Я попросил у него одну маленькую монетку, но Петя сказал, что тратить деньги запрещено. Баро Шыро сам каждый вечер проверяет, все ли монеты целы.

Услышав имя Баро Шыро, бабушка стала плеваться, рвать на себе волосы и целыми клочьями швырять их на землю. Петя ухмыльнулся довольной и жалкой ухмылкой одуревшего от счастья человека, достал свои «часы без требухи», поглядел на картонный циферблат и вразвалку зашагал прочь.

Кругом нас было много женщин, но они как ни в чем не бывало продолжали спокойно заниматься своим делом. А бабушка не унималась, и мне было очень за нее стыдно. Я просил: «Баба, не надо», — и подбирал пучки ее волос, чтоб ветер не разнес их по всему табору.

И тут перед нами возникла невиданная и дивная, как в сновидении, фигура человека. Могучее туловище с саженным размахом плеч едва держалось на коротеньких гнутых ножках. Но длинные волосатые руки, которыми он касался земли, служили ему подпорками.

Самым поразительным в этом могучем карлике была его голова. Огромная, как котел, в жестких вьющихся волосах, с громадными салазками челюстей и плоским сломанным носом, она казалась вдавленной в грудь и плечи… Глаза его, маленькие и светлые, остро поблескивали в глубоких глазницах.

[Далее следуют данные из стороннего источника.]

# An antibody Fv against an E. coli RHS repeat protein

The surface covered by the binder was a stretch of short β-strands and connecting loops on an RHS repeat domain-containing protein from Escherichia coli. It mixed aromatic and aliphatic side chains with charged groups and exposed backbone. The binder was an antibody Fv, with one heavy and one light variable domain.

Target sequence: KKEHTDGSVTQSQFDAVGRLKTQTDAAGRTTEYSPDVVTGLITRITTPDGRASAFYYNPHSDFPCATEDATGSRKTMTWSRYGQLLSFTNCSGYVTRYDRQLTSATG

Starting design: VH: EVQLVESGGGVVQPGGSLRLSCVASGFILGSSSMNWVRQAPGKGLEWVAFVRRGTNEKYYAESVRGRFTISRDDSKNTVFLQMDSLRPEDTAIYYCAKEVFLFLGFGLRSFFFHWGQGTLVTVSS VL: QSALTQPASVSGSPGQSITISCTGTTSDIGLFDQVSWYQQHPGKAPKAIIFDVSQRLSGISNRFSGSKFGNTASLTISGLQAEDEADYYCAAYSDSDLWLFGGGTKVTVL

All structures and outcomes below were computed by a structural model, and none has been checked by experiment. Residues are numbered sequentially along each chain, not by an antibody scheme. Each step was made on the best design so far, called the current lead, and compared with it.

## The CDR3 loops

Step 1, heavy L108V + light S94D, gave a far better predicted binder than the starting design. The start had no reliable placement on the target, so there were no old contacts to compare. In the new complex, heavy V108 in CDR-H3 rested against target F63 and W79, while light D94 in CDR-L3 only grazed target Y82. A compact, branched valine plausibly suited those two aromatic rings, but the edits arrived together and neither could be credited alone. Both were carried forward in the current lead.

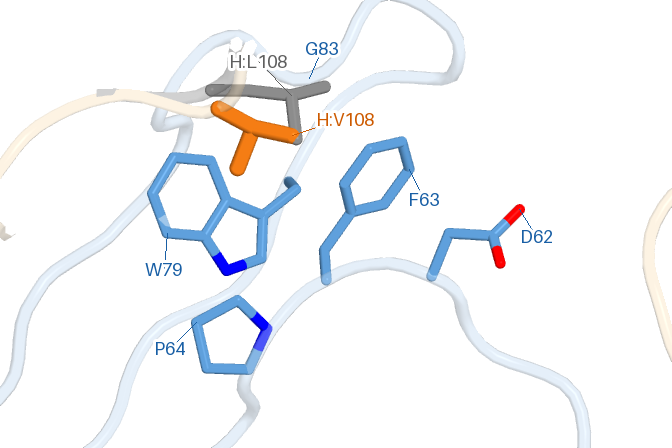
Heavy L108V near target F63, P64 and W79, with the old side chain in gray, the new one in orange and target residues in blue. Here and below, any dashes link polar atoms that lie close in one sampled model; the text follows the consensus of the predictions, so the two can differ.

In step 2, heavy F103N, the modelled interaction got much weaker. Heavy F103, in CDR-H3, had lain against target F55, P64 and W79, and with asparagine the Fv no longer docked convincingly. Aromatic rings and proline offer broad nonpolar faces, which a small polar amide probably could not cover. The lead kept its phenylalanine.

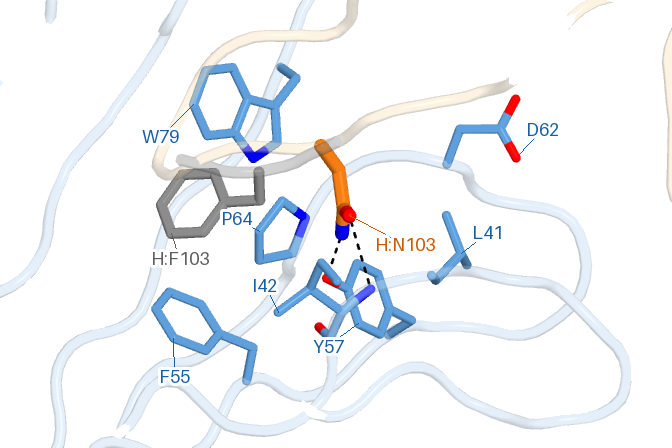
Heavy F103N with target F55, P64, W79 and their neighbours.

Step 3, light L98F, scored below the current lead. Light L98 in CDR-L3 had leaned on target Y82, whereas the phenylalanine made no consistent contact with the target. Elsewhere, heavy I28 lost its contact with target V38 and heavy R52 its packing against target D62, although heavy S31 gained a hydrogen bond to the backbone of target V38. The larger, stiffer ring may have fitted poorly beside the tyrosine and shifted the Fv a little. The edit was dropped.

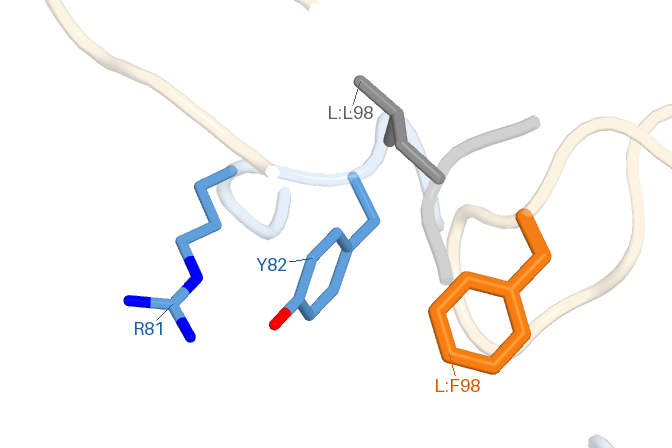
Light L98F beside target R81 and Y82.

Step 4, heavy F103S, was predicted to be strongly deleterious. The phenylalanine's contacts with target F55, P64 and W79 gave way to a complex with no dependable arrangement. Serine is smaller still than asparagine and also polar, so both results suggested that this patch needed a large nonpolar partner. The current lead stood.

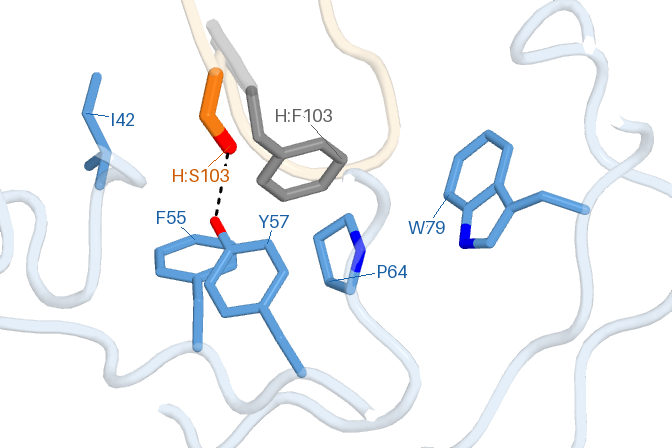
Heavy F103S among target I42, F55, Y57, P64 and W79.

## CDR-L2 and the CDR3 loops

Одно ухо у него было больше другого, остроконечное и длинное, растянутое тяжелой серьгой.

Безошибочным детским инстинктом я сразу догадался, что это и есть Баро Шыро. В зубах Баро Шыро сжимал трубку, такую же сказочную, как и он сам. Трубка изображала его собственную голову, вырезанную из морской пенки с поразительным мастерством.

Баро Шыро пыхнул дымом, вынул трубку изо рта и что-то отрывисто сказал бабушке негромким, сиплым голосом. Казалось, звук выходит из его плоского, раздавленного носа. Бабушка глянула на Баро Шыро и повалилась лицом в траву. А тот заковылял прочь на своих ногах-коротышках.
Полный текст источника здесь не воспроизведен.